The Dictabelt, in early years and much less commonly also called a Memobelt, is an analog audio recording medium commercially introduced by the American Dictaphone company in 1947. Having been intended for recording dictation and other speech for later transcription, it is a write-once-read-many medium consisting of a 5 mil thick transparent vinyl (according to a 1960s Dictaphone user manual: cellulose acetate butyrate) plastic belt 3.5 in wide and 12 in around. The belt is loaded onto a pair of metal cylinders, put under tension, then rotated like a tank tread. It is inscribed with an audio-signal-modulated helical groove by a stylus which is slowly moved across the rotating belt. Unlike the stylus of a record cutter, the Dictabelt stylus is blunt and in recording mode it simply impresses a groove into the plastic rather than engraving it and throwing off a thread of waste material. The Dictabelt system was popular, and by 1952, made up 90% of Dictaphone's sales.

Dictabelts were more convenient and provide better audio quality than the reusable wax cylinders they replaced. The belts can be folded for storage and will fit into an ordinary letter-size envelope. However, the plastic loses flexibility as it ages. If a belt is stored sharply folded for a long time, it will become permanently creased and unplayable without special treatment.
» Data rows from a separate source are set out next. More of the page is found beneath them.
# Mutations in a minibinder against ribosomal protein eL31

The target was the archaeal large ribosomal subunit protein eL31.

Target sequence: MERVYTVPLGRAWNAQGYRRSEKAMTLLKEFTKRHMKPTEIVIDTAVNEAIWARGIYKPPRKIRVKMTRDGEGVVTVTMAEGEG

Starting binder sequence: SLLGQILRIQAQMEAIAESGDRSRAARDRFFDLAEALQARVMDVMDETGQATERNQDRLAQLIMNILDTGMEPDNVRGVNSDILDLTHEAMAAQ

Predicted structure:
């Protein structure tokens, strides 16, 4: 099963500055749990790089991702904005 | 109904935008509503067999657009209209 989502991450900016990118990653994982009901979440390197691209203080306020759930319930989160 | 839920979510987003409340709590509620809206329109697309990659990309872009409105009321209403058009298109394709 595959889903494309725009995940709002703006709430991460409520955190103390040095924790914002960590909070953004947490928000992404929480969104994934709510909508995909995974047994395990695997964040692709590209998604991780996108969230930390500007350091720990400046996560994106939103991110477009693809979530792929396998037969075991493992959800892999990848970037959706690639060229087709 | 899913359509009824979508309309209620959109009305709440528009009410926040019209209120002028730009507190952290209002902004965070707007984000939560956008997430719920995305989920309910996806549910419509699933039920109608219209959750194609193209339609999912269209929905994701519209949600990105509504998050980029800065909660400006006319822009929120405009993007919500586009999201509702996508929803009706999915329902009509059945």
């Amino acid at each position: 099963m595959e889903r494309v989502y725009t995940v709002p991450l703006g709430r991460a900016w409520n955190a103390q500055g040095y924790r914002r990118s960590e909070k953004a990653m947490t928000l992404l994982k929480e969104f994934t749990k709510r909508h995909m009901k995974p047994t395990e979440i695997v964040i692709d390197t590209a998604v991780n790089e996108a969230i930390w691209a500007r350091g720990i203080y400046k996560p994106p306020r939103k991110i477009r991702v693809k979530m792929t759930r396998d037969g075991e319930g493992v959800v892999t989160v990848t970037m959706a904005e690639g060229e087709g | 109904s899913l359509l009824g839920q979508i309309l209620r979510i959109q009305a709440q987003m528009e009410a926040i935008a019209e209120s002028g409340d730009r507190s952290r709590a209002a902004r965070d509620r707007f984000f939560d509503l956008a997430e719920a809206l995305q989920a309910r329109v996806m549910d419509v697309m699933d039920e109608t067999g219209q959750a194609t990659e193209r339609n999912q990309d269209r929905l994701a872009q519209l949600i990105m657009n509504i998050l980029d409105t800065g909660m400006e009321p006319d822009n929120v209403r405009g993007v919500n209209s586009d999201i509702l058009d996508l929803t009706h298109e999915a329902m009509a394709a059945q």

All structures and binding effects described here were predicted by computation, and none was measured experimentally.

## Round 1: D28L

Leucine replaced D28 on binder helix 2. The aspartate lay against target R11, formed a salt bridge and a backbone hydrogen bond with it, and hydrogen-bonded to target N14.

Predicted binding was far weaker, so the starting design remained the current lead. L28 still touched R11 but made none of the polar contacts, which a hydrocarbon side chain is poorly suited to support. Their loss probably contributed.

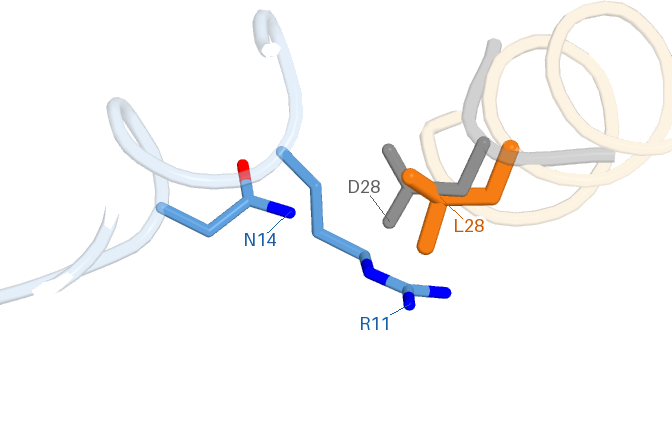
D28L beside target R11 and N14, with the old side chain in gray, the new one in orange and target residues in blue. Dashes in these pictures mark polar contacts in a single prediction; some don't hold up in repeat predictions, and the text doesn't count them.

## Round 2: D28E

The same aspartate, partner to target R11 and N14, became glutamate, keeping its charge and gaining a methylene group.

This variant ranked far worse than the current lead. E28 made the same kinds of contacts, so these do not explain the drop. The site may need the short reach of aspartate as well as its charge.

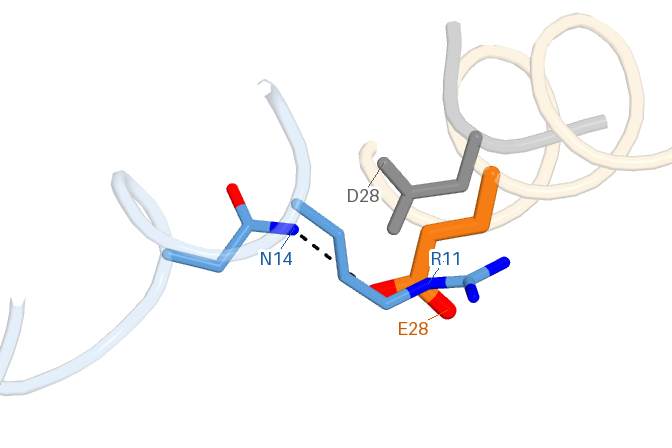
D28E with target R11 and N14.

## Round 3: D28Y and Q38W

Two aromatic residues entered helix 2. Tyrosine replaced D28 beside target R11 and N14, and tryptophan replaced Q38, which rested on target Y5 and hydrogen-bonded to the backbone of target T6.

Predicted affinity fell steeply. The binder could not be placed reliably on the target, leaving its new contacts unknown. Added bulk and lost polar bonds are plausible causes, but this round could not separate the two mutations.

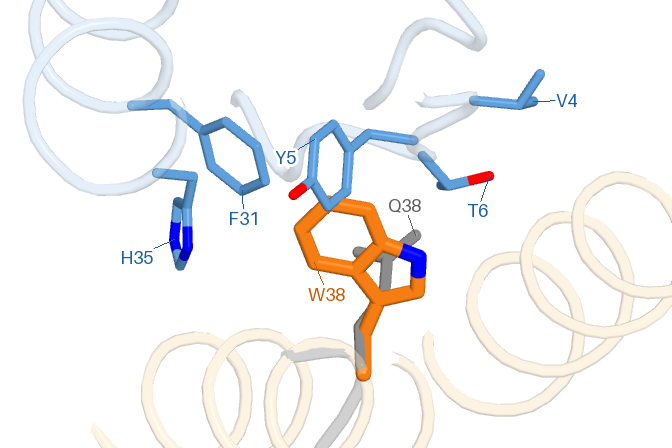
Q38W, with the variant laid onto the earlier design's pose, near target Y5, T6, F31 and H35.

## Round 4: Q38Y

Dictabelts were red until 1964, blue from 1964 to 1975, then purple until they were discontinued around 1980. Each has a capacity of about 15 minutes at the standard speed. At least one Dictaphone model featured a half-speed, low-fidelity 30-minute option.

In the 1960s, Virginia required that all of its circuit courts be outfitted with Dictabelt machines.

Along with a Gray Audograph sound recorder, a Dictabelt recorded the police department radio channels in Dallas, Texas, during the John F. Kennedy assassination.
These recordings were reviewed by the United States House Select Committee on Assassinations (HSCA).